= Cencio II Frangipane =

Roman nobleman of the Frangipani family

Cencius II or Cencio II Frangipane was the son of either of Cencio I or of John, a brother of one Leo. He was the principal representative of the Frangipani family of Rome in the early twelfth century.

One night in 1118, he interrupted the College of Cardinals in Santa Maria in Pallara sul Palatino, near his castle, and arrested the newly elected Pope Gelasius II and some of his followers. Popular opinion turned so against him, however, that he was forced to release the pope. In that one night, however, the whole relationship between the Frangipani and the Gregorian reformers broke down. In Spring 1121, Pope Callistus II destroyed the Frangipani fortress in Rome and prohibited its reconstruction.

In 1124, in alliance with Cardinal Aimerico of Santa Maria Nova, the papal chancellor and leader of the French reform party, Cencio forced the election of Honorius II. In 1125, the pope granted him the county of Ceccano and from there he sacked the Abbey of Montecassino. In 1128, Cencio and Aimerico together travelled to the court of Count Roger II of Sicily to invest him with the Duchy of Apulia from the pope.
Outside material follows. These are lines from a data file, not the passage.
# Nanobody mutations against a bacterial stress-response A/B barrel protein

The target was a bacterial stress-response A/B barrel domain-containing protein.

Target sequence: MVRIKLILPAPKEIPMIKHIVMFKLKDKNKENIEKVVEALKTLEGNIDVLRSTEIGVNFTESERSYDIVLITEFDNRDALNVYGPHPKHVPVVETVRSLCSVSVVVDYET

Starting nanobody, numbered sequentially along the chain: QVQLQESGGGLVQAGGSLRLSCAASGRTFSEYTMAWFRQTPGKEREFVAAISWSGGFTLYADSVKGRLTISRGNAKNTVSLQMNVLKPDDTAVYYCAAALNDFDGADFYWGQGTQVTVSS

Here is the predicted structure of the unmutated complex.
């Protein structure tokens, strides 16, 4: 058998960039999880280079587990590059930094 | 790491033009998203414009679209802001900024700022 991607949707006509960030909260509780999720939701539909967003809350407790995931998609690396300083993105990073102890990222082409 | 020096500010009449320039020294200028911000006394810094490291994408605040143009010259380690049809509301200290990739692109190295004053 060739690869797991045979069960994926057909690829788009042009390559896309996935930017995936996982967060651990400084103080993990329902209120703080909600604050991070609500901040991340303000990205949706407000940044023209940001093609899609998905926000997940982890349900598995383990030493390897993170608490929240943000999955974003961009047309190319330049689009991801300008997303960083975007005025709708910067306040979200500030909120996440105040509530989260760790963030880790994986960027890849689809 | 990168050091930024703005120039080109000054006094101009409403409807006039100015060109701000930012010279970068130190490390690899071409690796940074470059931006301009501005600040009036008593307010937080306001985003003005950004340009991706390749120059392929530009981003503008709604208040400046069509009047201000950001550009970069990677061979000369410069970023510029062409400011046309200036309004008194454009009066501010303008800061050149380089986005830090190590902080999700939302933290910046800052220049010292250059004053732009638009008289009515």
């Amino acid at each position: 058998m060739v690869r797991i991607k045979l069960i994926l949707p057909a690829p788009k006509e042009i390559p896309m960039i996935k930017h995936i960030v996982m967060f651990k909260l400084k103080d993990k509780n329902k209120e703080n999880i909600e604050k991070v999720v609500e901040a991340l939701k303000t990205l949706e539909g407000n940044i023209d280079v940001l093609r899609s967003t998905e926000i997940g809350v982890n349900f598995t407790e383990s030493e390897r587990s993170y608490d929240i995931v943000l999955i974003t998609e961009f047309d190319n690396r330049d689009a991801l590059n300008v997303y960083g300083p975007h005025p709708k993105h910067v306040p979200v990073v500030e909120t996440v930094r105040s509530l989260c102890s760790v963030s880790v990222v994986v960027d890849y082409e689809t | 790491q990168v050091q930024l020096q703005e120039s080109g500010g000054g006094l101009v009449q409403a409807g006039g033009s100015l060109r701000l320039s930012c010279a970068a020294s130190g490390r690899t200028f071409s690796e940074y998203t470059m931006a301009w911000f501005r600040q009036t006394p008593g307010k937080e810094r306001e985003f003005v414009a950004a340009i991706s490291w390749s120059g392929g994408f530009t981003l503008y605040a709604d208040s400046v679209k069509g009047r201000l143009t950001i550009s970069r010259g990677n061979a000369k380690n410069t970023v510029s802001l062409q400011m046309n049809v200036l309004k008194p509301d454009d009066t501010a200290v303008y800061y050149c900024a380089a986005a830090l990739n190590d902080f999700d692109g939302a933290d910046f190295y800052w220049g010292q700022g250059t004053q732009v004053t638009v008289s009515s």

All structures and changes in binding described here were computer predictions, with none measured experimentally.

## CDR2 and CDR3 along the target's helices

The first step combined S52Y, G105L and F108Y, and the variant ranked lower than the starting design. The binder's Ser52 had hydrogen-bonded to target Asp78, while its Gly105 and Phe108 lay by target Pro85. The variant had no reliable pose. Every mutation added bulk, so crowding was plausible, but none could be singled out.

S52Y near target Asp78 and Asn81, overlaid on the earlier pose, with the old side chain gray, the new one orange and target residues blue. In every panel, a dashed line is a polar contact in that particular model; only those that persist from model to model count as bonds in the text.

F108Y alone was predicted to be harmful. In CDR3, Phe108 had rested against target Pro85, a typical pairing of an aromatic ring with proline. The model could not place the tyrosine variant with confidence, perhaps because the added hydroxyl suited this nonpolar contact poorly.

Cencio later fell out with Aimerico. On 14 February 1130, Aimerico's candidate, Innocent II, was elected pope, but immediately opposed by the Roman nobility, including Cencio, who sent a letter dated 18 May to Lothair of Supplinburg, King of Germany, asking him to support the antipope Anacletus II. Cencio was exiled from the city for the next three years until his return on 4 June 1133 to be present at Lothair's imperial coronation.

==Sources==
- Caravale, Mario (ed). Dizionario Biografico degli Italiani: L Francesco I Sforza – Gabbi. Rome, 1998.
- Gregorovius, Ferdinand. Rome in the Middle Ages Vol. IV. trans. Annie Hamilton. 1905.
- Norwich, John Julius. The Normans in the South 1016-1130. Longmans: London, 1967.